**WORK INSTRUCTIONS:** The answer is a stretch of the material below, returned exactly: the line containing "All structures and", the line containing "## F50L+R52S+S55T", and all lines between.

**AVAILABLE DATA:**
[Start of section]

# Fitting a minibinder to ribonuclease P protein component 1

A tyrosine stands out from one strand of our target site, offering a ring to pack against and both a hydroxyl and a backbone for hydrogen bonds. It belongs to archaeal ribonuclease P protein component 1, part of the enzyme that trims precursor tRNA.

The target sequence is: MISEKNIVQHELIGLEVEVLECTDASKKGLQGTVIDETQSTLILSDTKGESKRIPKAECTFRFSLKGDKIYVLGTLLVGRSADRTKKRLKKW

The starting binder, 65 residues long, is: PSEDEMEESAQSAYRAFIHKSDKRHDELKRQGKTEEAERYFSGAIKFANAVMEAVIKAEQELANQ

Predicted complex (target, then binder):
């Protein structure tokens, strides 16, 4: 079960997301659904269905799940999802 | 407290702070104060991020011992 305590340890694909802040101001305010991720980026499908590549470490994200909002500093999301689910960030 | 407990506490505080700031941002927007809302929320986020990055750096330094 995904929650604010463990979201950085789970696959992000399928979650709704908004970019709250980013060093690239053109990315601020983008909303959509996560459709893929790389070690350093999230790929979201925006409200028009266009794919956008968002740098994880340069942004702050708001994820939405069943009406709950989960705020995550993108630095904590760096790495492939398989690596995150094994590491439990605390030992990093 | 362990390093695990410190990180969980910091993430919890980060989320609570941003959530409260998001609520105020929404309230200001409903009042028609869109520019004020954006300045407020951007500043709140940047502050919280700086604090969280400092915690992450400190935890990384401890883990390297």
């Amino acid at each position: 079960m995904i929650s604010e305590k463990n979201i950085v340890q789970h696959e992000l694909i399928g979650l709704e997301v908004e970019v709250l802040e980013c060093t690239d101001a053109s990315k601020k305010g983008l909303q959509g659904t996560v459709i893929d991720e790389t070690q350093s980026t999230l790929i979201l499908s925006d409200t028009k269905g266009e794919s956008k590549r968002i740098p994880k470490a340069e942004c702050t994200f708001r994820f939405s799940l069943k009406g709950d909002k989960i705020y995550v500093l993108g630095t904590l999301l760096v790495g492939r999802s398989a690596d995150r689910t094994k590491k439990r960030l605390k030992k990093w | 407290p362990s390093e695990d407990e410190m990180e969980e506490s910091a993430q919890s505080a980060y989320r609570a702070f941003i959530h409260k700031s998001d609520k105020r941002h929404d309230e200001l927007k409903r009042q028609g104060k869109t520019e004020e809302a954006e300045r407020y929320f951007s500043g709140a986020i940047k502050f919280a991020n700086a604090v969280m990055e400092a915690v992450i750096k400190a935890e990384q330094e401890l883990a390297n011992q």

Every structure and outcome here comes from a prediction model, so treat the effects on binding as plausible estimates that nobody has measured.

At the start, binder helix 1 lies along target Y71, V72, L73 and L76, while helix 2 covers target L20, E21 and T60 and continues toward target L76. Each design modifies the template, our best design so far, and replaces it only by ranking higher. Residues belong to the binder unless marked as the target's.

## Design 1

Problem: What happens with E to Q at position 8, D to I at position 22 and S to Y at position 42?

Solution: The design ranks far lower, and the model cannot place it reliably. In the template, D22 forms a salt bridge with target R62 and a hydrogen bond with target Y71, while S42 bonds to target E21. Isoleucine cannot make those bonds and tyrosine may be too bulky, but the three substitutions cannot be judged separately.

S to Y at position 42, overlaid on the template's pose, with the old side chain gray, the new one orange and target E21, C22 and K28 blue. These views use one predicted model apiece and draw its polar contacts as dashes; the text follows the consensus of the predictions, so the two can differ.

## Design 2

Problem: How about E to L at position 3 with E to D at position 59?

[End of section]
[Start of section]

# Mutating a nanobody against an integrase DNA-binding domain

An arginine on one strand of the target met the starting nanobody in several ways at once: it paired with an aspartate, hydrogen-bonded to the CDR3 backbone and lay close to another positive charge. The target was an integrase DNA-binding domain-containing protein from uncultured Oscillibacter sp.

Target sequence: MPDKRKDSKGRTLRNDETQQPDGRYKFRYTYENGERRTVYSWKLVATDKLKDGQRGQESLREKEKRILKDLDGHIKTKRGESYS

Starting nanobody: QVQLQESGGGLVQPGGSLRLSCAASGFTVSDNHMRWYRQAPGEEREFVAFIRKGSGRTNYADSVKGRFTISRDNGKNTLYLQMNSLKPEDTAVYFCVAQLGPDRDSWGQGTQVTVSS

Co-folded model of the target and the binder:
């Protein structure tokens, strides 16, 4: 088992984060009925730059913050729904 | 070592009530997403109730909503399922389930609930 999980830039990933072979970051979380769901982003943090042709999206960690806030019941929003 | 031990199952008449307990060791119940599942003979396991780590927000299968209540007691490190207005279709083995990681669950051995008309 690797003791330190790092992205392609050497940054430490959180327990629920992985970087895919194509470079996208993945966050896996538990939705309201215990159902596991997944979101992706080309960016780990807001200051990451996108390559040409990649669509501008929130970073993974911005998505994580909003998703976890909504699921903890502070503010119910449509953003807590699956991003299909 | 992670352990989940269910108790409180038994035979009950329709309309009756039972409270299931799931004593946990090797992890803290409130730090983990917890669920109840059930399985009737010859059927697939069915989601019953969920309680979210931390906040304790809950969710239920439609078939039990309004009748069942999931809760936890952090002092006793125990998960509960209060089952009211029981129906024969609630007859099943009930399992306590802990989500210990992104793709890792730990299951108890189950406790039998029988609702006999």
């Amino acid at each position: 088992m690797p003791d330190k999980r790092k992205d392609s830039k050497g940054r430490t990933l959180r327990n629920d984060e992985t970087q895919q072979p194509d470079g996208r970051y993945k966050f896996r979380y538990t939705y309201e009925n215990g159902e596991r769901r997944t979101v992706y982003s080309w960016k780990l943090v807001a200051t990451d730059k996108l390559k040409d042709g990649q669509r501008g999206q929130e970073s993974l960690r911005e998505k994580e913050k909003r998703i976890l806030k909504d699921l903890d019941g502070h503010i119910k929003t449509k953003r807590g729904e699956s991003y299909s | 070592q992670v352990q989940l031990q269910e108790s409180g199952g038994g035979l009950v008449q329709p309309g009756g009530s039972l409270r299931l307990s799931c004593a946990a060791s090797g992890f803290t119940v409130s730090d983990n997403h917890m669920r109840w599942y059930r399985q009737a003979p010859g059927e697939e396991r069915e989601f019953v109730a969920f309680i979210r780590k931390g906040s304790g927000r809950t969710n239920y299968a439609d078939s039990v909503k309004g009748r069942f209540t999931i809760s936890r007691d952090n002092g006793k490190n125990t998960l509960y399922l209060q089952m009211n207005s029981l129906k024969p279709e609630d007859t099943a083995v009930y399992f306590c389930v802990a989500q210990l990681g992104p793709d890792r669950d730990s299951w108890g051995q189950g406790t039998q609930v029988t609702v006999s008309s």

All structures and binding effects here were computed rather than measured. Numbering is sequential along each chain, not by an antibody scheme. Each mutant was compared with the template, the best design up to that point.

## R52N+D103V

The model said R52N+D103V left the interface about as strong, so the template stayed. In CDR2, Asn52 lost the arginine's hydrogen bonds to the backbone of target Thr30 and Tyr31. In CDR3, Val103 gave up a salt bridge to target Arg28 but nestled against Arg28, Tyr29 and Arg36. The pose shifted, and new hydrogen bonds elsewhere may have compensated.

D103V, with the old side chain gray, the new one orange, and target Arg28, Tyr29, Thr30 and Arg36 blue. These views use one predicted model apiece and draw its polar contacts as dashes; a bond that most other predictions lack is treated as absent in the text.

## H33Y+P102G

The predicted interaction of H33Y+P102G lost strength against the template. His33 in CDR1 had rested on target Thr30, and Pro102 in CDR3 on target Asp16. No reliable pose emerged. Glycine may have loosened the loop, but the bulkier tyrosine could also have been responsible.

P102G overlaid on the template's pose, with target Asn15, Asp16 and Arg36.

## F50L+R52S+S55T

[End of section]

**RESULT BELOW:**
All structures and binding effects here were computed rather than measured. Numbering is sequential along each chain, not by an antibody scheme. Each mutant was compared with the template, the best design up to that point.

## R52N+D103V

The model said R52N+D103V left the interface about as strong, so the template stayed. In CDR2, Asn52 lost the arginine's hydrogen bonds to the backbone of target Thr30 and Tyr31. In CDR3, Val103 gave up a salt bridge to target Arg28 but nestled against Arg28, Tyr29 and Arg36. The pose shifted, and new hydrogen bonds elsewhere may have compensated.

D103V, with the old side chain gray, the new one orange, and target Arg28, Tyr29, Thr30 and Arg36 blue. These views use one predicted model apiece and draw its polar contacts as dashes; a bond that most other predictions lack is treated as absent in the text.

## H33Y+P102G

The predicted interaction of H33Y+P102G lost strength against the template. His33 in CDR1 had rested on target Thr30, and Pro102 in CDR3 on target Asp16. No reliable pose emerged. Glycine may have loosened the loop, but the bulkier tyrosine could also have been responsible.

P102G overlaid on the template's pose, with target Asn15, Asp16 and Arg36.

## F50L+R52S+S55T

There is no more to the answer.